=== WHAT TO PRODUCE ===
Every line from the one containing "Each round mutates" to the one containing "Problem: Can tyrosine" in the records below, both included, must be set down exactly, and no other line.

=== DATA UNDER STUDY ===
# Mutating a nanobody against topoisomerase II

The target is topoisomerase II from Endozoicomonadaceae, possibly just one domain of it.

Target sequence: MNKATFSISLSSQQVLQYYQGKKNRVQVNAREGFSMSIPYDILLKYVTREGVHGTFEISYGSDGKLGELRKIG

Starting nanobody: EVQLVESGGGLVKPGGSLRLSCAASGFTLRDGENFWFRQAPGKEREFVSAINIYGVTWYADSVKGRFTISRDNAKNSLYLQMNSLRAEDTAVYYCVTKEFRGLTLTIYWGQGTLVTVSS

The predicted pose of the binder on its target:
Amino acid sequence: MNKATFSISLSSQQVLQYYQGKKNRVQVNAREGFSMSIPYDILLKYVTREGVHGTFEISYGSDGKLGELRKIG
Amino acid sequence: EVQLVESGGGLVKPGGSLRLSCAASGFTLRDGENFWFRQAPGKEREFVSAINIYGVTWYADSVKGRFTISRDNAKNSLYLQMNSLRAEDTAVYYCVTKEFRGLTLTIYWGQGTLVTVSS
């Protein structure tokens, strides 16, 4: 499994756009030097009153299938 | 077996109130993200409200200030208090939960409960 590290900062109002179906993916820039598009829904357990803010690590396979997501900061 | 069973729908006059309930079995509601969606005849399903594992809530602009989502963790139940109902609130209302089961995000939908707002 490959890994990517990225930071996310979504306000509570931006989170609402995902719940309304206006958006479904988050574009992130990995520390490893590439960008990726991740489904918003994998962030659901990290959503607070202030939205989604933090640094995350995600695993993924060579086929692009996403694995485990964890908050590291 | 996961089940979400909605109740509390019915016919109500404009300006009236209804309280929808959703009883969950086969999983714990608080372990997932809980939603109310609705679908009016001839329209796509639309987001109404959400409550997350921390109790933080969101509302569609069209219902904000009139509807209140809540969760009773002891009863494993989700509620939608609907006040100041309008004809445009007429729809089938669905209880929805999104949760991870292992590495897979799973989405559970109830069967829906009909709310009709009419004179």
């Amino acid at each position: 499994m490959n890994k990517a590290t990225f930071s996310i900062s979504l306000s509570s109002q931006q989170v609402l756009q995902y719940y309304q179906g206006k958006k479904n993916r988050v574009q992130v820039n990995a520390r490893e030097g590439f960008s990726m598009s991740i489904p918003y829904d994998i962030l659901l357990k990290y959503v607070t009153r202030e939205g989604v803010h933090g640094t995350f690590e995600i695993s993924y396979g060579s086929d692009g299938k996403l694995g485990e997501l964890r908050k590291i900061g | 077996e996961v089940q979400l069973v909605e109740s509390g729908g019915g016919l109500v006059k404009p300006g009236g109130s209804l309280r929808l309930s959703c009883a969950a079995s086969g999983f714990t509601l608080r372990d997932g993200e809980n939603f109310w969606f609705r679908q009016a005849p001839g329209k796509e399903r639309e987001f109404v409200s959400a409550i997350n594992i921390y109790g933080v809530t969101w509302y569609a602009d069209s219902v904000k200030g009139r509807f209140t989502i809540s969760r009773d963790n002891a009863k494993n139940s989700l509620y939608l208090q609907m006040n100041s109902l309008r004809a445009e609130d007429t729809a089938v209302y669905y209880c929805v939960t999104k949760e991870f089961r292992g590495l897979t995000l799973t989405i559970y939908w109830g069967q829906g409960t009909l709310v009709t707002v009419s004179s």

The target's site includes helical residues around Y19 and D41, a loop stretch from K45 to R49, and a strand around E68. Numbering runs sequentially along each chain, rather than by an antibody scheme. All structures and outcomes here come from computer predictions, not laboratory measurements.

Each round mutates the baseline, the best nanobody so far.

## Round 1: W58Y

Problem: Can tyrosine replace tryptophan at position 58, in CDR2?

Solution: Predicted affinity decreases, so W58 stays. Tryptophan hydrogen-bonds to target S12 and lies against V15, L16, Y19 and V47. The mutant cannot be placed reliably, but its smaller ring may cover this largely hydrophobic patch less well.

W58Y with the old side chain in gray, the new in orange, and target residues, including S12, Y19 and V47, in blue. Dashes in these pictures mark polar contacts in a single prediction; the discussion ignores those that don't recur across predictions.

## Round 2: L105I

=== EXPECTED ANSWER ===
Each round mutates the baseline, the best nanobody so far.

## Round 1: W58Y

Problem: Can tyrosine replace tryptophan at position 58, in CDR2?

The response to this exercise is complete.